In Großbritannien traten die Bestimmungen der DSGVO gleichzeitig mit dem Investigatory Powers Act in Kraft: Sie verschärften die Regierungsgewalt der Unternehmen und statten die Regierung mit umfassenden und nahezu beispiellosen Überwachungsmöglichkeiten aus.

Diese Dynamik spiegelt eine wachsende konzeptionelle Doppelmoral in der digitalen Politik auf der ganzen Welt wider, in der Regierungen große Unternehmen für Verstöße zur Verantwortung ziehen, die im Vergleich zu ihren eigenen blass sind.

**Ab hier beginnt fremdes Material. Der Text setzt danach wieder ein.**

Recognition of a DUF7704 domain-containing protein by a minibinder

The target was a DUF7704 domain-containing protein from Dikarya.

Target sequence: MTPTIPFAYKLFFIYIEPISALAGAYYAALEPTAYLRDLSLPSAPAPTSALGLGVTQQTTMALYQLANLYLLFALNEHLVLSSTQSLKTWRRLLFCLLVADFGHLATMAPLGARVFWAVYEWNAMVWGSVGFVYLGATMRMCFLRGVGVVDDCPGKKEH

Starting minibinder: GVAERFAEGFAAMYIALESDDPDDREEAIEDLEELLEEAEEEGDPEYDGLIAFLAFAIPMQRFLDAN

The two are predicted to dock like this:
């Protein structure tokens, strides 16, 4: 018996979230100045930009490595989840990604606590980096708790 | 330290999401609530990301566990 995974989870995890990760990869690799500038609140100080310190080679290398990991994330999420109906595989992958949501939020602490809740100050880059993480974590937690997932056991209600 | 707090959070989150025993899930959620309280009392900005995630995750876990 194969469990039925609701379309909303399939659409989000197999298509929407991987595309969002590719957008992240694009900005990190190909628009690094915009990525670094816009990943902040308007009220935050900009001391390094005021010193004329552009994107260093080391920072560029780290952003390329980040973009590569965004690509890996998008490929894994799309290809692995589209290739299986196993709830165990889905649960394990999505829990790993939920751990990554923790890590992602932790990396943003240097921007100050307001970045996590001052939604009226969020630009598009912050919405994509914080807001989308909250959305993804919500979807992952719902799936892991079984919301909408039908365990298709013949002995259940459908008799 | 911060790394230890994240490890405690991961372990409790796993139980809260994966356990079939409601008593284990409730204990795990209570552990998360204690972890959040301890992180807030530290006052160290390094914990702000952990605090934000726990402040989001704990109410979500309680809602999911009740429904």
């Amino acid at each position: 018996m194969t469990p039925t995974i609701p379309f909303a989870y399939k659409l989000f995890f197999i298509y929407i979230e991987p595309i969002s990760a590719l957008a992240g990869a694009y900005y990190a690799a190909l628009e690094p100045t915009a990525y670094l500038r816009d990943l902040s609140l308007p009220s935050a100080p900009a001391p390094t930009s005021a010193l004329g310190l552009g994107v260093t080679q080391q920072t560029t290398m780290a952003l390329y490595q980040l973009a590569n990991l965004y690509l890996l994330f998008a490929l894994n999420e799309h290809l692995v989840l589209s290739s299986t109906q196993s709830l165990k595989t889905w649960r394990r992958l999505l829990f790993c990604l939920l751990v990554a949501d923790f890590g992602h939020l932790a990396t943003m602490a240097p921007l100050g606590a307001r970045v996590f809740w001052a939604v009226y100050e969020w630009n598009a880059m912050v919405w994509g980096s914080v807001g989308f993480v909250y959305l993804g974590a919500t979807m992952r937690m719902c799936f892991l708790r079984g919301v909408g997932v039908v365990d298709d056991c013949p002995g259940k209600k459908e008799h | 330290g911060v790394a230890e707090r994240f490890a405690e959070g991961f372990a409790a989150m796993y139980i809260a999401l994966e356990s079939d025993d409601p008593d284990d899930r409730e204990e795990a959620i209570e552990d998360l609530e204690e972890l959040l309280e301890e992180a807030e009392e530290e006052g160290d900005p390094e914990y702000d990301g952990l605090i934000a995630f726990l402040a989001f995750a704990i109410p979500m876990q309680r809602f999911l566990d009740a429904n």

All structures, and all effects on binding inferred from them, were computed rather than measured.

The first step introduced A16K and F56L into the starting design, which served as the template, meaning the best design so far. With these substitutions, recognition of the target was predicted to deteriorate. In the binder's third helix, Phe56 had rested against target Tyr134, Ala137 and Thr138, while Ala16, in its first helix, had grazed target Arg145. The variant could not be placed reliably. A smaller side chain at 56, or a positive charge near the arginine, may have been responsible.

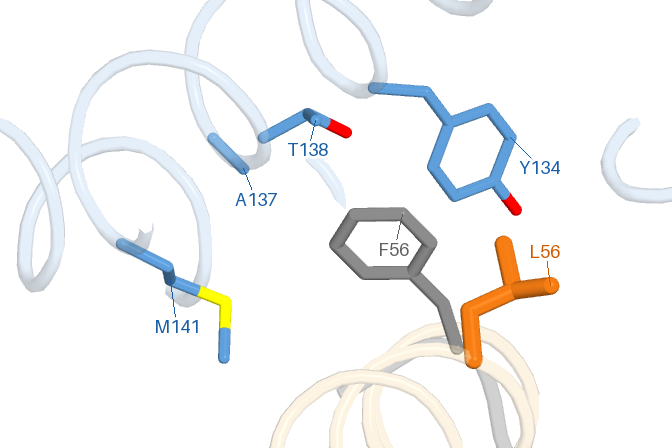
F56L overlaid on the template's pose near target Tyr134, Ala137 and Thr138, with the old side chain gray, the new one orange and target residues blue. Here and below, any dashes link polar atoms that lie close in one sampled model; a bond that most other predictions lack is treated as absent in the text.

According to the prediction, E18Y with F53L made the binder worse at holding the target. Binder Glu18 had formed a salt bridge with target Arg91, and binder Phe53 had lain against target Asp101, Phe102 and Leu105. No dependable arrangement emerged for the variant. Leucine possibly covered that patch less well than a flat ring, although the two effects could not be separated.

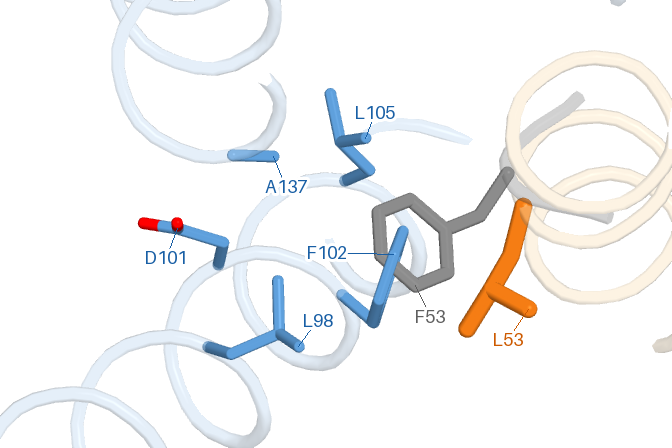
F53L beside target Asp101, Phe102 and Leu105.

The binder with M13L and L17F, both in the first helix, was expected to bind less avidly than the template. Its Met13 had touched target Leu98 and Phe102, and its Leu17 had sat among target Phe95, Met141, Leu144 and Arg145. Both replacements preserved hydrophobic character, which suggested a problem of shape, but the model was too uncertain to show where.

Dies wirft wichtige Fragen zur Subjektivität unserer digitalen Freiheiten auf, da das Recht auf Privatsphäre von der Art des Eindringlings abhängt.

Unabhängig von ihren Beweggründen ist es klar, dass die chinesische Regierung versucht, Unternehmen für den Missbrauch personenbezogener Daten im privaten Sektor stärker zur Rechenschaft zu ziehen.

Diese Vorschriften werden wahrscheinlich einen Präzedenzfall schaffen, der die internationale Gesetzgebung in den kommenden Jahren prägen wird und Regierungen auf der ganzen Welt dazu motiviert, die Schrauben ihres eigenen Schutzes weiter anzuziehen.

Da die Verarbeitung personenbezogener Daten im Zuge der Entstehung von KI, Big Data und Smart Cities rasant zunimmt, kann ein strengerer Rahmen für das Datenmanagement nur begrüßt werden.

 

Dieser Artikel wurde ursprünglich auf Channel News Asia veröffentlicht.